-- GIVEN DATA follows --

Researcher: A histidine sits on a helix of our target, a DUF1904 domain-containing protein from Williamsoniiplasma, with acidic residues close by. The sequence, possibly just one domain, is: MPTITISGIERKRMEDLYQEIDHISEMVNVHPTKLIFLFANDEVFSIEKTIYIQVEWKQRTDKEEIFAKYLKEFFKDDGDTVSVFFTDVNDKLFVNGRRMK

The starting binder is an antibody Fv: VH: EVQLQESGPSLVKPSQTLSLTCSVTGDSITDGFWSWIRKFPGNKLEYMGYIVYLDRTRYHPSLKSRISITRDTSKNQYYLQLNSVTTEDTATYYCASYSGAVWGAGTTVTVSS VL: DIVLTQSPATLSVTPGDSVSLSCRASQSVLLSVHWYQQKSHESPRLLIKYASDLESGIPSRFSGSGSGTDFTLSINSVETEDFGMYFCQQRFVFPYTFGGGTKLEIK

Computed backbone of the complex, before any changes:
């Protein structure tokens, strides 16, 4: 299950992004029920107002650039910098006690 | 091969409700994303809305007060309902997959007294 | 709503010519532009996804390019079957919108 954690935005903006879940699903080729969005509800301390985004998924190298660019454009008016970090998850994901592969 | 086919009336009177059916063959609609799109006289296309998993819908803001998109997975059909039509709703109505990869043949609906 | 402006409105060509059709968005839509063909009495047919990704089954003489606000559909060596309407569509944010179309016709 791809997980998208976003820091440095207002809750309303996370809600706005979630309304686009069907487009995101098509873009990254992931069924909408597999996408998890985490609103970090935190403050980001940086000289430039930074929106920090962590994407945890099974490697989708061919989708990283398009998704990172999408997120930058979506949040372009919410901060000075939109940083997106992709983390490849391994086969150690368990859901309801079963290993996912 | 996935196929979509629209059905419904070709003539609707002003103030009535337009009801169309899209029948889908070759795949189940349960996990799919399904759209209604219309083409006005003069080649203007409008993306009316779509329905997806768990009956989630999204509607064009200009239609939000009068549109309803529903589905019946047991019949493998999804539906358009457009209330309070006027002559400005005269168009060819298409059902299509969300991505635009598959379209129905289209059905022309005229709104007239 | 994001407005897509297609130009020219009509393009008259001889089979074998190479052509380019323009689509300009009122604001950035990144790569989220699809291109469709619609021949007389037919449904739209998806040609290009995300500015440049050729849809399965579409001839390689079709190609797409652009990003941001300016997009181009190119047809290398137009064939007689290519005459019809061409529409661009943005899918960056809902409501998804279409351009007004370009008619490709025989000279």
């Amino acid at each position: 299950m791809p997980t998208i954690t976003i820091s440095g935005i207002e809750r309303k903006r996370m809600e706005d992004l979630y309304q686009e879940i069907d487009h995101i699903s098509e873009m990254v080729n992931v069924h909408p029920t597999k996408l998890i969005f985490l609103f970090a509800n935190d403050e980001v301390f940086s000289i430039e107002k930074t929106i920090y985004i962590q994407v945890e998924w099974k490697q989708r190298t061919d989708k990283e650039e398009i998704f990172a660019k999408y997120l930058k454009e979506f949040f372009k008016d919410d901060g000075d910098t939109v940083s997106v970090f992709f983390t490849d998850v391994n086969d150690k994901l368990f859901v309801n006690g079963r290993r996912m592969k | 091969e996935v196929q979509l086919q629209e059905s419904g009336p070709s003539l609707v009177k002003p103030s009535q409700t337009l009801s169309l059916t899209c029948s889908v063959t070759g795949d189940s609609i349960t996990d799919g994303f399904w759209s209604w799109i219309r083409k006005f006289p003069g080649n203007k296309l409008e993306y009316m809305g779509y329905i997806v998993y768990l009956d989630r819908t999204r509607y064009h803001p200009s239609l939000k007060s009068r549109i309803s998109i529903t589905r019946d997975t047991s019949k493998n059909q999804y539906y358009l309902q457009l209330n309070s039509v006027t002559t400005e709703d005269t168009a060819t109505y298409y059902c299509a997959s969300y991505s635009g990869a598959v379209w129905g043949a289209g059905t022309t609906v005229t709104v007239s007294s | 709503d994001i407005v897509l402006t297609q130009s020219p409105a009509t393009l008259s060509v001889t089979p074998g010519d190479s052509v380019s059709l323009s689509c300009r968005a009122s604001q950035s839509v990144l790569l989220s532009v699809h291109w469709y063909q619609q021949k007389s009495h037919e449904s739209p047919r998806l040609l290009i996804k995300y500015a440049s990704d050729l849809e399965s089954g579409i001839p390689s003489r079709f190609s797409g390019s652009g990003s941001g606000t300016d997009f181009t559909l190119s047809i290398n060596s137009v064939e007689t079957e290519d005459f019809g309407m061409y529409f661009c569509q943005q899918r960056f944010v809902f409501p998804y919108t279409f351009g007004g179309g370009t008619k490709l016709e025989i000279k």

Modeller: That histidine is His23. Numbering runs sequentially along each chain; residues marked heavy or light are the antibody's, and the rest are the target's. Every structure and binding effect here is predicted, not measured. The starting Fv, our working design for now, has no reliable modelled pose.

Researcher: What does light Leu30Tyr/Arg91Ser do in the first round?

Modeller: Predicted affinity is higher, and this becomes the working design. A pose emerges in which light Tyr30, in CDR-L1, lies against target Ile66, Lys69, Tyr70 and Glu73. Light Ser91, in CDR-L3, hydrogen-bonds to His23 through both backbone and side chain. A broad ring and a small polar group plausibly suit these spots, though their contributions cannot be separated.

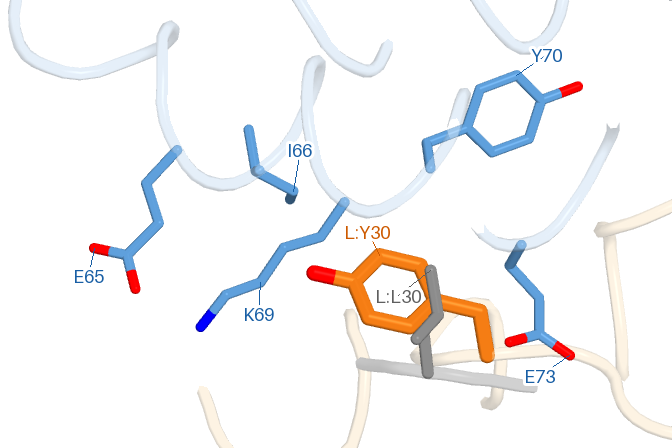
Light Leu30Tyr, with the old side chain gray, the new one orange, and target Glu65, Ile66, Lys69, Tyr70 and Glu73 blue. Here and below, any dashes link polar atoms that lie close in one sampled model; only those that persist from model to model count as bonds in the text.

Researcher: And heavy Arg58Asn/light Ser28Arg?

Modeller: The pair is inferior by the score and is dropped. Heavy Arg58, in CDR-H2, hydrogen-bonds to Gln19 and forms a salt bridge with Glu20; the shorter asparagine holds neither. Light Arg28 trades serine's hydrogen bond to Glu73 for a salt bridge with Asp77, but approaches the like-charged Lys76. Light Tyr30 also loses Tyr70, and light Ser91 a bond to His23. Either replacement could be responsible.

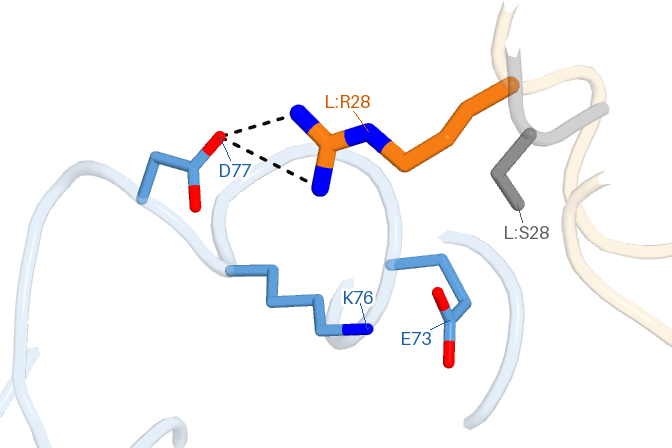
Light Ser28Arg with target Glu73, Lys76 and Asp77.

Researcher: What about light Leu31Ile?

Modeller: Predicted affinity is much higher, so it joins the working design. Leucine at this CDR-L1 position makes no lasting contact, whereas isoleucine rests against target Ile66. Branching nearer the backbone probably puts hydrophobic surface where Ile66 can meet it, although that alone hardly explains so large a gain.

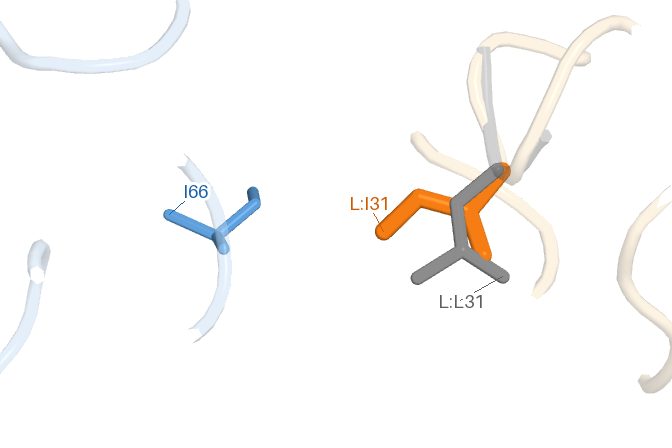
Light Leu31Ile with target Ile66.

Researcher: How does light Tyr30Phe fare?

-- GIVEN DATA concluded --

**WORK TO COMPLETE**
Identify all lines in the records above with the word "chain".

**PROBLEM SOLUTION**
Modeller: That histidine is His23. Numbering runs sequentially along each chain; residues marked heavy or light are the antibody's, and the rest are the target's. Every structure and binding effect here is predicted, not measured. The starting Fv, our working design for now, has no reliable modelled pose.
Modeller: Predicted affinity is higher, and this becomes the working design. A pose emerges in which light Tyr30, in CDR-L1, lies against target Ile66, Lys69, Tyr70 and Glu73. Light Ser91, in CDR-L3, hydrogen-bonds to His23 through both backbone and side chain. A broad ring and a small polar group plausibly suit these spots, though their contributions cannot be separated.
Light Leu30Tyr, with the old side chain gray, the new one orange, and target Glu65, Ile66, Lys69, Tyr70 and Glu73 blue. Here and below, any dashes link polar atoms that lie close in one sampled model; only those that persist from model to model count as bonds in the text.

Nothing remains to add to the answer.